Brief 1 in this series focuses on regional disparities in transfer intent among Ontario college applicants. It begins with a look at the often-understudied concept of ‘transfer intent’ and how degree aspirations among college applicants vary by region of residence in Ontario. Previous research by (Zarifa, Hango & Pizarro Milian, 2019) shows that individuals in remote Northern regions possess lower levels of educational attainment, while other research has explored how post-secondary enrolment is influenced by both proximity and the number of available institutions in a given geographic area (Hango et al., 2021). We explore regional variation for potential vertical transfer applicants (college to university transfer) and develop models to assess the effects of region as well as other demographic variables on transfer ‘intent,’ using the proxy of degree aspirations. The beauty of the UCAS is that it contains applicant variables that can help researchers measure ‘intent’ towards degrees, which are often missing in administrative datasets. However, more Ontario based qualitative research is required to understand the nuances behind postsecondary decision-making processes over time (Missaghian, 2020). ONCAT is currently developing our own in-house transfer intent survey and interviews with students who are interested in transferring credits, which we hope to build into a longitudinal project. 

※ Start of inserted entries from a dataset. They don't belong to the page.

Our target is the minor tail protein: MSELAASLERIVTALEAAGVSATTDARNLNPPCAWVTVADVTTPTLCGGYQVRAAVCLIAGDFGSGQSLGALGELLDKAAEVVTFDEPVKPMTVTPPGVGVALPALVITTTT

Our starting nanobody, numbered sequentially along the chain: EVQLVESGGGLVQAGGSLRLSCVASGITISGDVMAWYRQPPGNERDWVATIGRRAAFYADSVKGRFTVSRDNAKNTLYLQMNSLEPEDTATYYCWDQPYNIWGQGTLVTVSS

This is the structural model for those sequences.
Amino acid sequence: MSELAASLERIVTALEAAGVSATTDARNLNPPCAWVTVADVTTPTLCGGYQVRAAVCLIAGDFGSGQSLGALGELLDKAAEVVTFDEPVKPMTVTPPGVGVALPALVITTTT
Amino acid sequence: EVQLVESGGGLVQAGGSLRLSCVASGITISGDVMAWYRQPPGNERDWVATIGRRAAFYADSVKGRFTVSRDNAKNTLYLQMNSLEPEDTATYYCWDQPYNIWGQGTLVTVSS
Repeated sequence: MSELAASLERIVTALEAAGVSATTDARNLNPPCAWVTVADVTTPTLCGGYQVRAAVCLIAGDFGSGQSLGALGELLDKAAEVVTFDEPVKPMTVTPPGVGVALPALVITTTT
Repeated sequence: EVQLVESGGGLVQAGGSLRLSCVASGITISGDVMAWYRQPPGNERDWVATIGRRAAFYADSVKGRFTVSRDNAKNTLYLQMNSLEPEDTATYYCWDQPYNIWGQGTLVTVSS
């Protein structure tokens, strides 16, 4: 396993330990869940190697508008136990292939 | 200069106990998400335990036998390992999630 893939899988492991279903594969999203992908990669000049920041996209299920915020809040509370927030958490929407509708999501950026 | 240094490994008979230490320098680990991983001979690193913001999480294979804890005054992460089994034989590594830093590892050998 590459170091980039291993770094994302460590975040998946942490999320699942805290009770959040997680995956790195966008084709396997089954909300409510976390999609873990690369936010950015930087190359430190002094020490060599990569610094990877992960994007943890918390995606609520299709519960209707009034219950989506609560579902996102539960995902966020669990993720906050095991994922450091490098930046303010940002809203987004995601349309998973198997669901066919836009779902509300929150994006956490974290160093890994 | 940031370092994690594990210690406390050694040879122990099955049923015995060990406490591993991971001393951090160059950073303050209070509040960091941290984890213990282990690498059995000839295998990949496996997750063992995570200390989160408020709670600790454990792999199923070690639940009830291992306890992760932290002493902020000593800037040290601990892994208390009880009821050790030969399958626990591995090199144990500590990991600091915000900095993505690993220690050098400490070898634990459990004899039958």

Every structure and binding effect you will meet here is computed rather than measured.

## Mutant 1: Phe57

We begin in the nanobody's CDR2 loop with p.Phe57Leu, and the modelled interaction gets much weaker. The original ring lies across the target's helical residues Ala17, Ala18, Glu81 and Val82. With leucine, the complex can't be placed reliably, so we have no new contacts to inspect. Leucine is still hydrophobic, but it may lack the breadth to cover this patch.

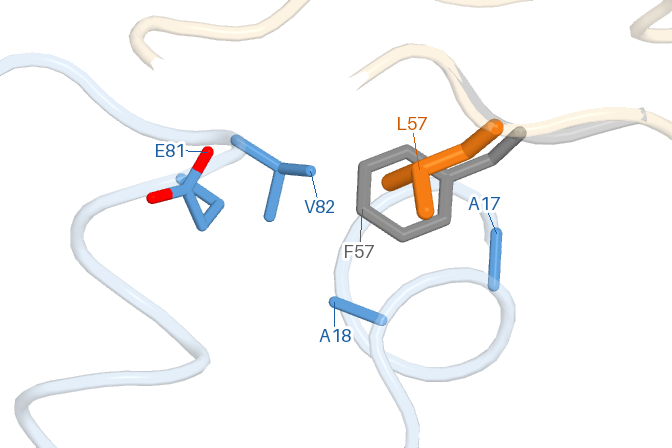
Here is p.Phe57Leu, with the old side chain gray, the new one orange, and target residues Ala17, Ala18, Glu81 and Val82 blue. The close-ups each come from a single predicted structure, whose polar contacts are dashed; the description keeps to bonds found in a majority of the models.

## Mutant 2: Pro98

Brief 2 in the series shifts the emphasis away from transfer ‘intent’ and looks at the effect of socio-economic status (SES) on pathways into college. Using the proxies of parental education and income to operationalize socio-economic status we ask: Are parental education or household income associated with the pathways students take into college? This is an important question to ask as researchers in Canada have often connected student pathways to socio-economic status (Robson et al. 2019; Walters et al. 2021). It is important to note that we are limited to applicant information with the UCAS™ and acknowledge that inequalities can play out differently when looking at enrolment versus applicant data. We find that all other things being equal – knowing an applicant’s SES background is not a particularly useful piece of information when trying to predict what pathway they are taking into the college sector, even though our initial models showed a small but significant positive relationship between student socio-economic status and the probability of traveling direct entry pathways.  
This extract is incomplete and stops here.